从我国现行法律的规定上讲,信访救济的补充性在国务院颁布的《信访条例》的多个条文中都有所体现:(1)该条例第14条第2款规定,对依法应当通过诉讼、仲裁、行政复议等法定途径解决的投诉请求,信访人应当依照有关法律、行政法规规定的程序向有关机关提出;(2)该条例第21条第1款第1项规定,县级以上人民政府信访工作机构收到信访事项应当予以登记,并区分情况,在15日内分别按下列方式处理……对已经或者依法应当通过诉讼、仲裁、行政复议等法定途径解决的不予受理,但应当告知信访人依照有关法律、行政法规规定的程序向有关机关提出。

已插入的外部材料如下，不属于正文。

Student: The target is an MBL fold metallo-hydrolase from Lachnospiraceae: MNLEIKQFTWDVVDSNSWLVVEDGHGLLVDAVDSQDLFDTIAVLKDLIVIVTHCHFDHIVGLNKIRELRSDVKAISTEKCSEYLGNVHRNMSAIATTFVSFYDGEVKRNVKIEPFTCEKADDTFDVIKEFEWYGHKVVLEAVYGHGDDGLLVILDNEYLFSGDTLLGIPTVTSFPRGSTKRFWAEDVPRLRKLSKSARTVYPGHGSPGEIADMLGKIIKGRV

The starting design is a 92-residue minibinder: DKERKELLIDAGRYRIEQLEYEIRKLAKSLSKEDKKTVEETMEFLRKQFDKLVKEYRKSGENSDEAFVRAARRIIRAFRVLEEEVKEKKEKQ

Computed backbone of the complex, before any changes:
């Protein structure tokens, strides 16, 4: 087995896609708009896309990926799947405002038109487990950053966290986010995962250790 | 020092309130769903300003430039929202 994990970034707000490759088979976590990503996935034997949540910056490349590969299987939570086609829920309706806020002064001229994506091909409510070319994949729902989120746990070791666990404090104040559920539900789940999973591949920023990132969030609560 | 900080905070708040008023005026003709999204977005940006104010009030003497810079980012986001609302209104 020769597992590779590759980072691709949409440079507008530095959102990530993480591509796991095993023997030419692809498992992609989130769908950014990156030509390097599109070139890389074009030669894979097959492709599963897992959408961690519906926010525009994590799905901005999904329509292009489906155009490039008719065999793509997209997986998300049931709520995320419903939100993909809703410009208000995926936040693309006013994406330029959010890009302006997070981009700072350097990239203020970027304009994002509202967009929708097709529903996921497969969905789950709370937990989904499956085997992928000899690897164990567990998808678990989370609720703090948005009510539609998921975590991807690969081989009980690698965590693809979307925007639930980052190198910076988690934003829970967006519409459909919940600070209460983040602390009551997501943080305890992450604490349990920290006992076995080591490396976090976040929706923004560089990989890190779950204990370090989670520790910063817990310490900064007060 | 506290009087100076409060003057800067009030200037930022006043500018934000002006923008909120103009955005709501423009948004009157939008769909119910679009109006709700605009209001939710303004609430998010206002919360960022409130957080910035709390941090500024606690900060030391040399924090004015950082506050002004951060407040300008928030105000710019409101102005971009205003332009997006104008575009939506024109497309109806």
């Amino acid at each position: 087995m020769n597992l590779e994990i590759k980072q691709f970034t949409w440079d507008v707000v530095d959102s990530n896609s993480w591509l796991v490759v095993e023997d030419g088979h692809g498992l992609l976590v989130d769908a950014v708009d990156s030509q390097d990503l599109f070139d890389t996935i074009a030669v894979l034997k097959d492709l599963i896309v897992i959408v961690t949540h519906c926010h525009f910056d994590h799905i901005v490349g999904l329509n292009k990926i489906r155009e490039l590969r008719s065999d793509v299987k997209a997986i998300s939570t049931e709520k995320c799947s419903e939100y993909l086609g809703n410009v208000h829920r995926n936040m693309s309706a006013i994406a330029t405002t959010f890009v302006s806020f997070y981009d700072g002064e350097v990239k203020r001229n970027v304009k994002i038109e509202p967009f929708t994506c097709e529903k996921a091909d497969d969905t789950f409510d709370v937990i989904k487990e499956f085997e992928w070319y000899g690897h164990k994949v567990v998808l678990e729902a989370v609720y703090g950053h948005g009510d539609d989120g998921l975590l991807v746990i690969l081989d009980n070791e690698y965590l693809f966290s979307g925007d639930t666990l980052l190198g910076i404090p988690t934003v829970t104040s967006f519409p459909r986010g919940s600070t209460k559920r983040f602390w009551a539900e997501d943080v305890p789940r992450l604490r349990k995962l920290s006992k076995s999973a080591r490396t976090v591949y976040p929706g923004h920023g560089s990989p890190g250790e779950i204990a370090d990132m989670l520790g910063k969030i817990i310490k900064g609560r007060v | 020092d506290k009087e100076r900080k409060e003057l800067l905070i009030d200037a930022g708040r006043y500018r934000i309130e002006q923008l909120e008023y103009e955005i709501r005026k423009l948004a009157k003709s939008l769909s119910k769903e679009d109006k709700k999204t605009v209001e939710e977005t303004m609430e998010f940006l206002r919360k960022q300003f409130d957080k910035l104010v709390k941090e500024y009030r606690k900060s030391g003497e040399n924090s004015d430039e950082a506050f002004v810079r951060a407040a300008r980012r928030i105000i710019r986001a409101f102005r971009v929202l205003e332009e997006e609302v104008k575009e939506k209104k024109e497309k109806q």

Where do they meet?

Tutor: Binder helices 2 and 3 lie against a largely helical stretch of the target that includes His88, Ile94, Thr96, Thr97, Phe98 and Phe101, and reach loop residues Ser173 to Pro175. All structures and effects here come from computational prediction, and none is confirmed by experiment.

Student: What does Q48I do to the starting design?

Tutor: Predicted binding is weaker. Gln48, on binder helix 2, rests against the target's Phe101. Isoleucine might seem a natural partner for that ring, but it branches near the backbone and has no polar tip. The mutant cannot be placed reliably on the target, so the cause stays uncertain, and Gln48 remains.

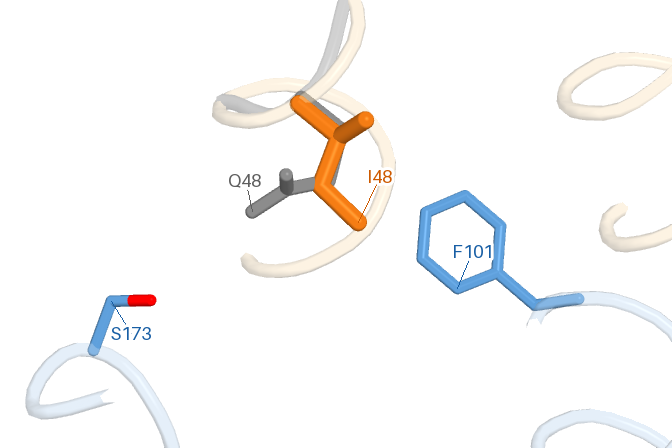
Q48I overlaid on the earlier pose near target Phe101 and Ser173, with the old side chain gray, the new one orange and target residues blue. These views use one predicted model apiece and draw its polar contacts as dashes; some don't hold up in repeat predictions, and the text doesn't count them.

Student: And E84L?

从一般的法律理论上讲,信访救济的补充性是公法上的补充性原则在信访领域的具体表现。公法上的补充性原则最早起源于天主教的社会理论。教皇皮乌斯十一世在1931年发出的通谕中指出,任何社会活动依其概念和本质都是具有补充性的,其应支援社会体的成员,而非加以打击或吞没。[7]这个时期的补充性原则主要用来作为个人与团体之间的权限分配原则。之后,补充性原则进入法学领域被用来说明国家与社会之间的关系。德国学者厄斯特·福斯多夫在其于1959年撰写的《服务行政的法律问题》一文中提出了辅助性理论,即生存照顾是国家在社会不能凭己力维持稳定时才扮演的一种补充功能。[8]后来,补充性原则又进入宪法学领域被运用于宪法法院与普通法院的权限分配中,这就是宪法诉愿的补充性,也就是通常所说的穷尽一切法律救济的原则,即如果诉愿人诉称公权力措施损害了其基本权利并启动了针对公权力措施的法律机制,那么其针对行政行为可以提起的是行政复议和行政诉讼,针对判决可以提起的是上诉和复审申请,只有在用尽了该法律途径之后,宪法诉愿才是合法的。[9]宪法诉愿的补充性是为了避免宪法诉愿取代或者在其他可能被许可的法律手段之外成为一种同时可被选择的法律手段,宪法诉愿并非一种超级法律上诉审。[10]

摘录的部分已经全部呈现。